> **TASK BRIEF**
List all lines of the data containing the word "uncertain".

:: PROVIDED ENTRIES ::

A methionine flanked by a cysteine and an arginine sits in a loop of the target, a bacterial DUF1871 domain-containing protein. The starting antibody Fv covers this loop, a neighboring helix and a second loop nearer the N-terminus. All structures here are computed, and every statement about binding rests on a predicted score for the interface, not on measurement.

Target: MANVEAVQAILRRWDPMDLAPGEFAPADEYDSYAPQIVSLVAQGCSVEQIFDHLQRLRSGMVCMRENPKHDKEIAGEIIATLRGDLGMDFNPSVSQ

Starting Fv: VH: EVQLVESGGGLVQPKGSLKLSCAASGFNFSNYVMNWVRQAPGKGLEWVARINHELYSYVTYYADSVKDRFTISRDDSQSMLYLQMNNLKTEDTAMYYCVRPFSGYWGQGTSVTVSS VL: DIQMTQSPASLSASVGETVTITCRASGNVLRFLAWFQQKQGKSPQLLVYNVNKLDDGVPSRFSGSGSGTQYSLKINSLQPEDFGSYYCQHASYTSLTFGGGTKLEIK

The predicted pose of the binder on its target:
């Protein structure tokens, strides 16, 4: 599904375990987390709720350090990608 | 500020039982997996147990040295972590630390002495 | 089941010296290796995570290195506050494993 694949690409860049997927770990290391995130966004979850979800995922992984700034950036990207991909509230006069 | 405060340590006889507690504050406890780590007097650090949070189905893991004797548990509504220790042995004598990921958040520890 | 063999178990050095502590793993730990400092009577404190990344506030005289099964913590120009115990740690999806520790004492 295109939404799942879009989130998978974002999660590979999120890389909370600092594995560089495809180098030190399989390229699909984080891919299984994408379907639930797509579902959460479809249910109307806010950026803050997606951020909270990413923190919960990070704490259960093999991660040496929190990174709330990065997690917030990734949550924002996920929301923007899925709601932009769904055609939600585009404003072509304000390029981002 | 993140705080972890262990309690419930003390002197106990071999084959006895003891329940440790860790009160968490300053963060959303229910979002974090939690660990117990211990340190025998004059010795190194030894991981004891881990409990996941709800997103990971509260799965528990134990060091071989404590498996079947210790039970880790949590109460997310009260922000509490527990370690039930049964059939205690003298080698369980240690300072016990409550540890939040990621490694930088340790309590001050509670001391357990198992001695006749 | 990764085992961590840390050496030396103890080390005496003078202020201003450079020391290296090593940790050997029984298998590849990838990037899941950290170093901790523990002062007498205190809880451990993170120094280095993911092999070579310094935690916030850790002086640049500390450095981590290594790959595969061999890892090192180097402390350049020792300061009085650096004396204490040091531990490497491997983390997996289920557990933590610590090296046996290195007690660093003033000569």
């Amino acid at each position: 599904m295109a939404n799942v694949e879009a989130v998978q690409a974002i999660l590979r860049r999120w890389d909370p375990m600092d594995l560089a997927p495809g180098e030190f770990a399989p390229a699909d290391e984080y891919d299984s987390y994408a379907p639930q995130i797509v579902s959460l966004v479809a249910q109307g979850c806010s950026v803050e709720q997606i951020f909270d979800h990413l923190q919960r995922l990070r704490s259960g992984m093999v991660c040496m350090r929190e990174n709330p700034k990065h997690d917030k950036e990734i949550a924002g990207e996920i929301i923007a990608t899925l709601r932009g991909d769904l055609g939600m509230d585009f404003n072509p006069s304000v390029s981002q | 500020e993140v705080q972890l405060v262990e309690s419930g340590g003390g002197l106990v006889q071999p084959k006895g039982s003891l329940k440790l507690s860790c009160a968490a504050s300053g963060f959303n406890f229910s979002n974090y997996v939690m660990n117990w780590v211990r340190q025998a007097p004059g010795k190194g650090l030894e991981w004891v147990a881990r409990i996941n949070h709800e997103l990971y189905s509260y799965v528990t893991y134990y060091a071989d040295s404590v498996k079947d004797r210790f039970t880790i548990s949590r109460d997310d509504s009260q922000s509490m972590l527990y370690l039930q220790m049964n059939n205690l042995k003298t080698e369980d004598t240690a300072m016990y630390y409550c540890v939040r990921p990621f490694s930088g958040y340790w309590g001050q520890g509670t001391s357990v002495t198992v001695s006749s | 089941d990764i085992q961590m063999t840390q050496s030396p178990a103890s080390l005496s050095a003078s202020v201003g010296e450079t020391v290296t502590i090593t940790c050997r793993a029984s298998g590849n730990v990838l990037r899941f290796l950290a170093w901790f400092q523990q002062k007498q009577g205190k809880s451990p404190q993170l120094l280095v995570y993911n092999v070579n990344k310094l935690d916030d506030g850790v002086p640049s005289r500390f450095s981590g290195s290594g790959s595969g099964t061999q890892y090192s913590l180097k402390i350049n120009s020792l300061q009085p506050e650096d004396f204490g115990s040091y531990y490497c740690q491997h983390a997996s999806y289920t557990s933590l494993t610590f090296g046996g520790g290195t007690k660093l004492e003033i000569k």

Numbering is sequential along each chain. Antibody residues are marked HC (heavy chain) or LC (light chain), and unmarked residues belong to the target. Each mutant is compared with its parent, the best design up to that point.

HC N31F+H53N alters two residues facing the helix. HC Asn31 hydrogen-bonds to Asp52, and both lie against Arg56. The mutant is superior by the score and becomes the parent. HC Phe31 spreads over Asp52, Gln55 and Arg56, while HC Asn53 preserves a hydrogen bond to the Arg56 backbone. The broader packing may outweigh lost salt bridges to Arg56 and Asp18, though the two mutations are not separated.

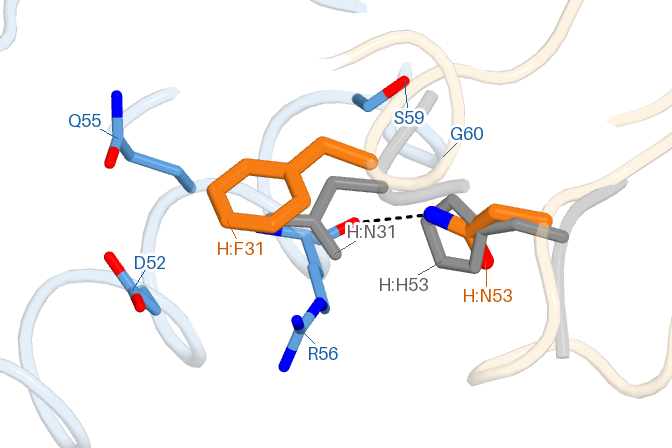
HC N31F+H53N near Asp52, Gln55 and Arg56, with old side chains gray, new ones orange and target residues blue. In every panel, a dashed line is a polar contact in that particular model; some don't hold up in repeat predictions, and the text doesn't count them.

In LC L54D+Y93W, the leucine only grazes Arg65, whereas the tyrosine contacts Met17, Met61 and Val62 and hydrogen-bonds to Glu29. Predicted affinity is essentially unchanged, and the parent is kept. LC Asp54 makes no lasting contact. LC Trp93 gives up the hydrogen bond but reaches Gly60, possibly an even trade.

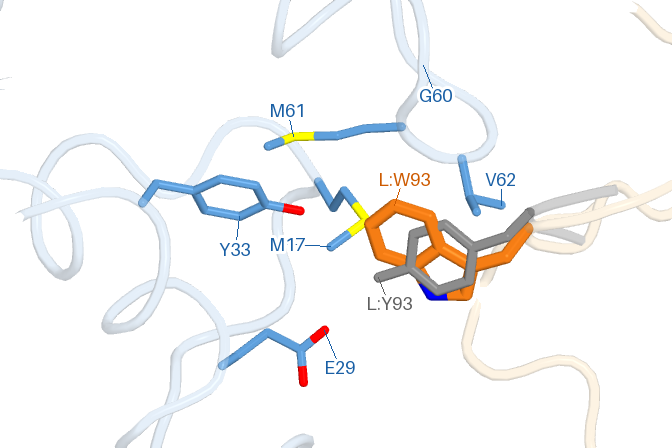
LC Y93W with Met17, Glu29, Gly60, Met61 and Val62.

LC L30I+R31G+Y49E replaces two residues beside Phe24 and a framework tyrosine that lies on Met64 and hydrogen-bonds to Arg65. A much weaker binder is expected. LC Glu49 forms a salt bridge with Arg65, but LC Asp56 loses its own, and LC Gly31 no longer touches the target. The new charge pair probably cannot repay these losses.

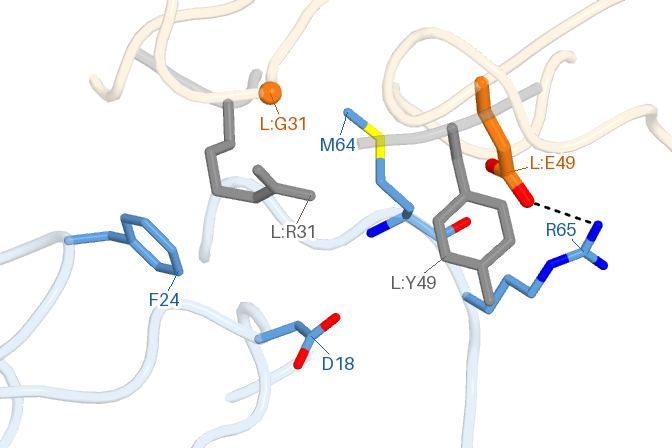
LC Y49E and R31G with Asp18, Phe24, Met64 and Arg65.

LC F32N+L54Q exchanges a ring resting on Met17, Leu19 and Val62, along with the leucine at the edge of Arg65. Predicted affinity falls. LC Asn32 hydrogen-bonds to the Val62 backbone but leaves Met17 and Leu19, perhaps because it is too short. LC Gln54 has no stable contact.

:::
:: PROVIDED ENTRIES ::

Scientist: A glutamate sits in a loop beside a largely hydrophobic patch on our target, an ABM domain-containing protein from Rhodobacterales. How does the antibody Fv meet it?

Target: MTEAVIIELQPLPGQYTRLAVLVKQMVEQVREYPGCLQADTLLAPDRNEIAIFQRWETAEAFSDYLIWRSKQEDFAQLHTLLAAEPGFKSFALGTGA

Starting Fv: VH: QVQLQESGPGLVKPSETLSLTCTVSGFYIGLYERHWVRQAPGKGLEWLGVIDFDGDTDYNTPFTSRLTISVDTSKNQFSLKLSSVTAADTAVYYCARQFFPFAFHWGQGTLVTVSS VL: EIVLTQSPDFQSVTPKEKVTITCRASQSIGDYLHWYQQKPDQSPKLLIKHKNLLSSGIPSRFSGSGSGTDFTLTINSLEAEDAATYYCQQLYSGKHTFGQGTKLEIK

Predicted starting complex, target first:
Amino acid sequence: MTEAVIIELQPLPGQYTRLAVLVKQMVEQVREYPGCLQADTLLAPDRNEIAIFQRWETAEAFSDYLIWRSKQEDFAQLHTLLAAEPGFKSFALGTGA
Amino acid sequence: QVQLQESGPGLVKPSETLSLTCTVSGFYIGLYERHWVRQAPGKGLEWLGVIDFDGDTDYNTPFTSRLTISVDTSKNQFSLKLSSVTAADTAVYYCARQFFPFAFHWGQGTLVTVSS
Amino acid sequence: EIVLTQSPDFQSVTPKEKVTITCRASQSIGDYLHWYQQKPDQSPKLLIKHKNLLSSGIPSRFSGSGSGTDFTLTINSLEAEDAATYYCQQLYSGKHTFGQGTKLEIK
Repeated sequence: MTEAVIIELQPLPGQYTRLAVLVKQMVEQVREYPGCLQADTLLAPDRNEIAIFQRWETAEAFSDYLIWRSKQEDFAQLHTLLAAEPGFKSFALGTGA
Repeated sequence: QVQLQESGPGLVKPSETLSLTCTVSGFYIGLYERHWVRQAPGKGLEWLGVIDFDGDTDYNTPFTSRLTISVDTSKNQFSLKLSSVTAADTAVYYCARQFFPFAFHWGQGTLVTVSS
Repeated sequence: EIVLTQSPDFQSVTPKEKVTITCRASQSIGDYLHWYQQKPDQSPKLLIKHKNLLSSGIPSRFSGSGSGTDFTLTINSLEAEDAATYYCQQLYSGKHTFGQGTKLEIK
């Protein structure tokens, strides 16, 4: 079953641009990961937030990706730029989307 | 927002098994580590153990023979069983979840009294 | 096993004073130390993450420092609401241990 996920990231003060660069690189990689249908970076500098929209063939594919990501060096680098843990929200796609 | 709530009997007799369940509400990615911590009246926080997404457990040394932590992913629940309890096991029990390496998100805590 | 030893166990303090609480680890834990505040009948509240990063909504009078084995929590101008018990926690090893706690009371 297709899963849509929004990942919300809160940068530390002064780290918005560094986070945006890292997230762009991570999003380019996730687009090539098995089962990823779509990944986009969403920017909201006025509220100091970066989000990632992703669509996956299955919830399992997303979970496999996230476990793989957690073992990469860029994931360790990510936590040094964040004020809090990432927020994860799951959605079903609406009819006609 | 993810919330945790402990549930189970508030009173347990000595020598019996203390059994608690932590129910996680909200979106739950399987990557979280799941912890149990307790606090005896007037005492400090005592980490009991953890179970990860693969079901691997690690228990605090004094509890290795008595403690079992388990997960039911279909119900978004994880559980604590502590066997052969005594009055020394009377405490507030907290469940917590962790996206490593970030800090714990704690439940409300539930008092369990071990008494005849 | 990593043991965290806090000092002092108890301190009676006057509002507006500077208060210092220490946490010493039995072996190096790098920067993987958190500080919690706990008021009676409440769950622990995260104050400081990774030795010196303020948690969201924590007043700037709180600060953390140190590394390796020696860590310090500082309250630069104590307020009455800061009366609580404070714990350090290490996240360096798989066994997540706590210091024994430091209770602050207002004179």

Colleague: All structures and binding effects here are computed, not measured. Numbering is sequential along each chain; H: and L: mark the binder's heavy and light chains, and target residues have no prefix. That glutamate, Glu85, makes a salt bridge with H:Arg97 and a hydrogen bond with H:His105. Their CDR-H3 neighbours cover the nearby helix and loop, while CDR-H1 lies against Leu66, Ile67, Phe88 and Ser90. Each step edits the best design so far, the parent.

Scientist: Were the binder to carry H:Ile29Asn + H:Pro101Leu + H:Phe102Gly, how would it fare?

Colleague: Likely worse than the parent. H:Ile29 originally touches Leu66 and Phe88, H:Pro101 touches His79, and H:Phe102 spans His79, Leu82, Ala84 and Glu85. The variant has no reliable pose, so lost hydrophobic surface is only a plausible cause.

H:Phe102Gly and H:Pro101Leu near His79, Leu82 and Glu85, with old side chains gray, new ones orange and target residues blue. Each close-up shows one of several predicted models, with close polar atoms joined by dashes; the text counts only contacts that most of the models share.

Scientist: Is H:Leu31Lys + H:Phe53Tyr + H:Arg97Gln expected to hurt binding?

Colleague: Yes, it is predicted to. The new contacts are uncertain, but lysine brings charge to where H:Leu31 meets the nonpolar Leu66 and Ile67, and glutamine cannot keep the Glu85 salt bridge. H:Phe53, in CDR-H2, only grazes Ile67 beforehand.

:::
:: PROVIDED ENTRIES ::

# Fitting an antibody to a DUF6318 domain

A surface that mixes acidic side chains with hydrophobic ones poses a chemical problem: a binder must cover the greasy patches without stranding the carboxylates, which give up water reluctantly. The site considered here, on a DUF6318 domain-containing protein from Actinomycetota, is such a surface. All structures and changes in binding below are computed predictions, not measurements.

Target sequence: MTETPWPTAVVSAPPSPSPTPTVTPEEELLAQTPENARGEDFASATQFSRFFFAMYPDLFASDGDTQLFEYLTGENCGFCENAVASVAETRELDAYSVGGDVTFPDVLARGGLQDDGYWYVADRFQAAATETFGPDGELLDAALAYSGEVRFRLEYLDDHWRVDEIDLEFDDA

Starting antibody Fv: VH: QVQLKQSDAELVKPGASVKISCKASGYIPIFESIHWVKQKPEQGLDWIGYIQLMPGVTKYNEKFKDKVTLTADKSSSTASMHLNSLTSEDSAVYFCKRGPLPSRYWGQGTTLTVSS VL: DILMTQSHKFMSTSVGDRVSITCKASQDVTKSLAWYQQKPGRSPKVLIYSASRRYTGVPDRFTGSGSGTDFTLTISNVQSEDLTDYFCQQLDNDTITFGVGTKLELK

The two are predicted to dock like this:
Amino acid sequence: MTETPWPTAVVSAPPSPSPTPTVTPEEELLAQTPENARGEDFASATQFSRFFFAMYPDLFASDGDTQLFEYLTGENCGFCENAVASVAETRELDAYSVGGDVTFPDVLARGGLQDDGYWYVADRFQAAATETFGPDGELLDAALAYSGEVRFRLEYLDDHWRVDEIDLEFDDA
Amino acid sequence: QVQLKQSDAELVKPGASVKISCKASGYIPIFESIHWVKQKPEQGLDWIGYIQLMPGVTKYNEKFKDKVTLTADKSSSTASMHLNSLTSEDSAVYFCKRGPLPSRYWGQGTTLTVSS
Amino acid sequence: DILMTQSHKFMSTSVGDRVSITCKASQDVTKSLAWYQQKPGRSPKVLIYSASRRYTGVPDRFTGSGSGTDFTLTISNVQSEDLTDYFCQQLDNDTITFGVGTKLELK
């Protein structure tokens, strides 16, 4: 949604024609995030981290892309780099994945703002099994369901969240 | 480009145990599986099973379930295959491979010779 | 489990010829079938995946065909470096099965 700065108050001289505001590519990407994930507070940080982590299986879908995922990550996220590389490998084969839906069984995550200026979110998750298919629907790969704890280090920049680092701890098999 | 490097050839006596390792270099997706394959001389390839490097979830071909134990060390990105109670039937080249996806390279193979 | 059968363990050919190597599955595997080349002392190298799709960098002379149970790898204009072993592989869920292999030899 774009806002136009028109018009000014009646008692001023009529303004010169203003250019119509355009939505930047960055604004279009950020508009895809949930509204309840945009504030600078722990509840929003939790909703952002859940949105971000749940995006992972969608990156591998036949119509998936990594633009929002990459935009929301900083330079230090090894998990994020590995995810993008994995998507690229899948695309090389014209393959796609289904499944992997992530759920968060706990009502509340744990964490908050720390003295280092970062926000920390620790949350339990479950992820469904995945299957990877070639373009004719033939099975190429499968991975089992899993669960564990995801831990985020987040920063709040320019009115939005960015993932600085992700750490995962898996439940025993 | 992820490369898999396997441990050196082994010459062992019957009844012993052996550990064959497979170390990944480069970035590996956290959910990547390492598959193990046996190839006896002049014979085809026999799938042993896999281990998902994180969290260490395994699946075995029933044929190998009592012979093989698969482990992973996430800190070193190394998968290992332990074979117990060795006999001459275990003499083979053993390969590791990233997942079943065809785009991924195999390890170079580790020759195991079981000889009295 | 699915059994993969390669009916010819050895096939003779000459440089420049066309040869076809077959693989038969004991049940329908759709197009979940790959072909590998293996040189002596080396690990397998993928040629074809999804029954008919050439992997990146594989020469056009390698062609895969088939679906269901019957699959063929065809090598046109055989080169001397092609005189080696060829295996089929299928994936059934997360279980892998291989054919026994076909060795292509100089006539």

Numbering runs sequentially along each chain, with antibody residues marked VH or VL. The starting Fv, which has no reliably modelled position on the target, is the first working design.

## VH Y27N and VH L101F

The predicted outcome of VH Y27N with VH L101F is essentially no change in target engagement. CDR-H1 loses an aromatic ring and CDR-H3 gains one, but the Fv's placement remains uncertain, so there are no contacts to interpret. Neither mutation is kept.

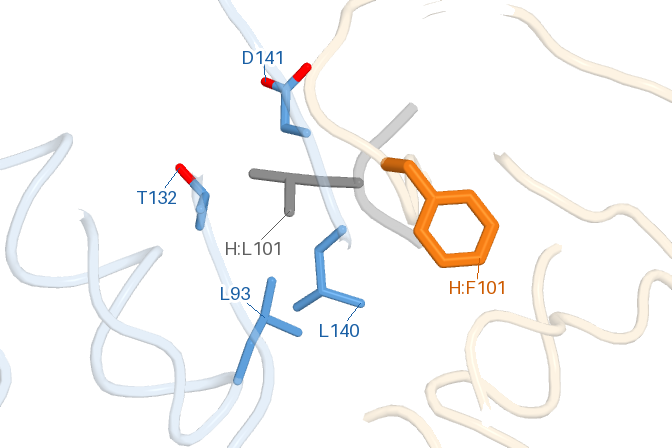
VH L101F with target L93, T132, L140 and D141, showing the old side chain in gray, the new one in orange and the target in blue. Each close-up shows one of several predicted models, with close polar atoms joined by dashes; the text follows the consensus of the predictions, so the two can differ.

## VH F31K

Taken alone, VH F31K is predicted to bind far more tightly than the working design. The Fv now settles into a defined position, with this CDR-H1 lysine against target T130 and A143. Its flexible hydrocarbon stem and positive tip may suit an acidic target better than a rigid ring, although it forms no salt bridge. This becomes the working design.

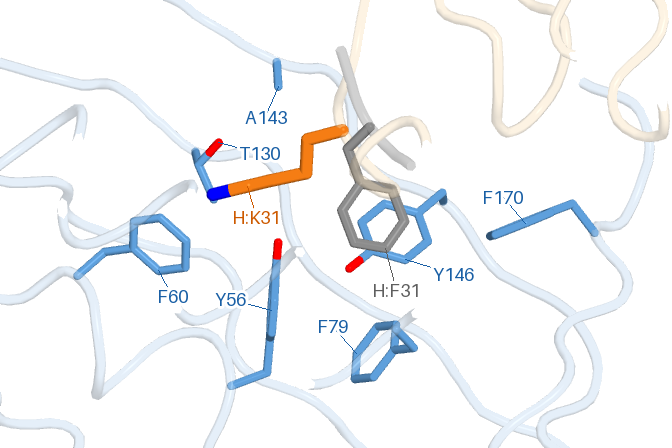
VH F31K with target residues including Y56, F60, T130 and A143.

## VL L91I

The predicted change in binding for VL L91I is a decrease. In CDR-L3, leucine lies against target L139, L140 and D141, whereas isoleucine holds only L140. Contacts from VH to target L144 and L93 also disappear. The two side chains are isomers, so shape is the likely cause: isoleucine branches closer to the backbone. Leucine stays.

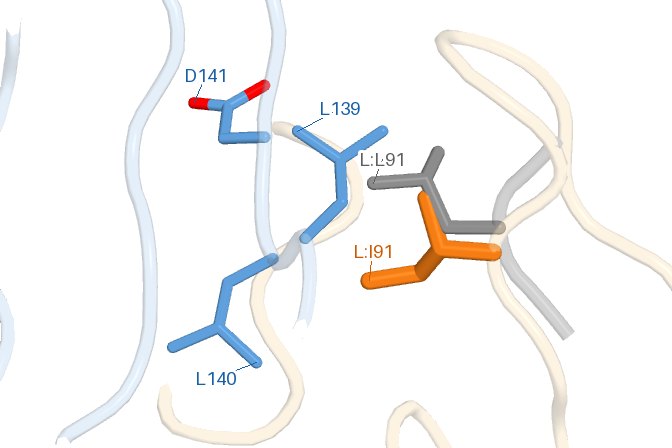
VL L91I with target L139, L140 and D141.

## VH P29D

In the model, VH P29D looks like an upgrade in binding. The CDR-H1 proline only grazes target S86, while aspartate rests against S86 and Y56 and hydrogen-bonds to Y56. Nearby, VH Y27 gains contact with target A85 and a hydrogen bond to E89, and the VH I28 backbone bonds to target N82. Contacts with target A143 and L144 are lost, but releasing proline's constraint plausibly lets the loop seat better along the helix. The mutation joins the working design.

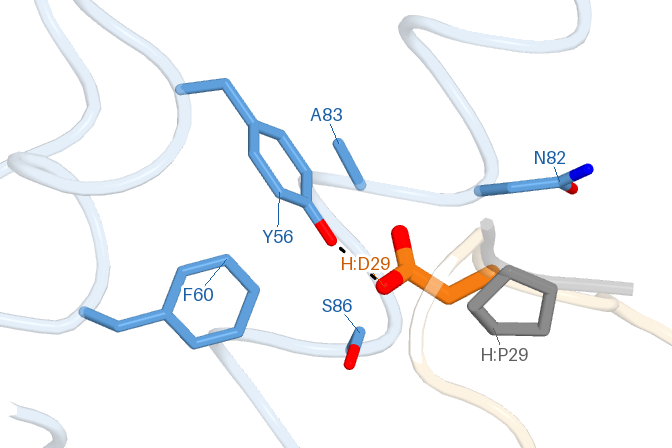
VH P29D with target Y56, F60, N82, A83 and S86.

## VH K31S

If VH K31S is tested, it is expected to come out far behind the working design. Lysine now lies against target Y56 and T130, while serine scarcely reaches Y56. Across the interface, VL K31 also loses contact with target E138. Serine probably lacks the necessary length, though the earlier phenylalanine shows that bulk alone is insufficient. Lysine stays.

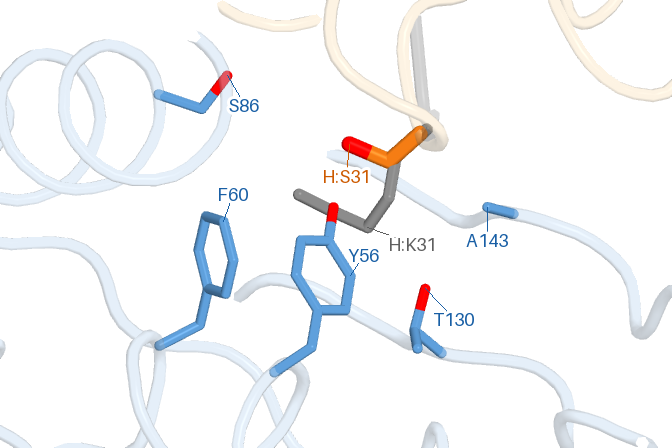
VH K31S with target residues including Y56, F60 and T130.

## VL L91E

:::

> **RESPONSE**
Colleague: Yes, it is predicted to. The new contacts are uncertain, but lysine brings charge to where H:Leu31 meets the nonpolar Leu66 and Ile67, and glutamine cannot keep the Glu85 salt bridge. H:Phe53, in CDR-H2, only grazes Ile67 beforehand.
The predicted outcome of VH Y27N with VH L101F is essentially no change in target engagement. CDR-H1 loses an aromatic ring and CDR-H3 gains one, but the Fv's placement remains uncertain, so there are no contacts to interpret. Neither mutation is kept.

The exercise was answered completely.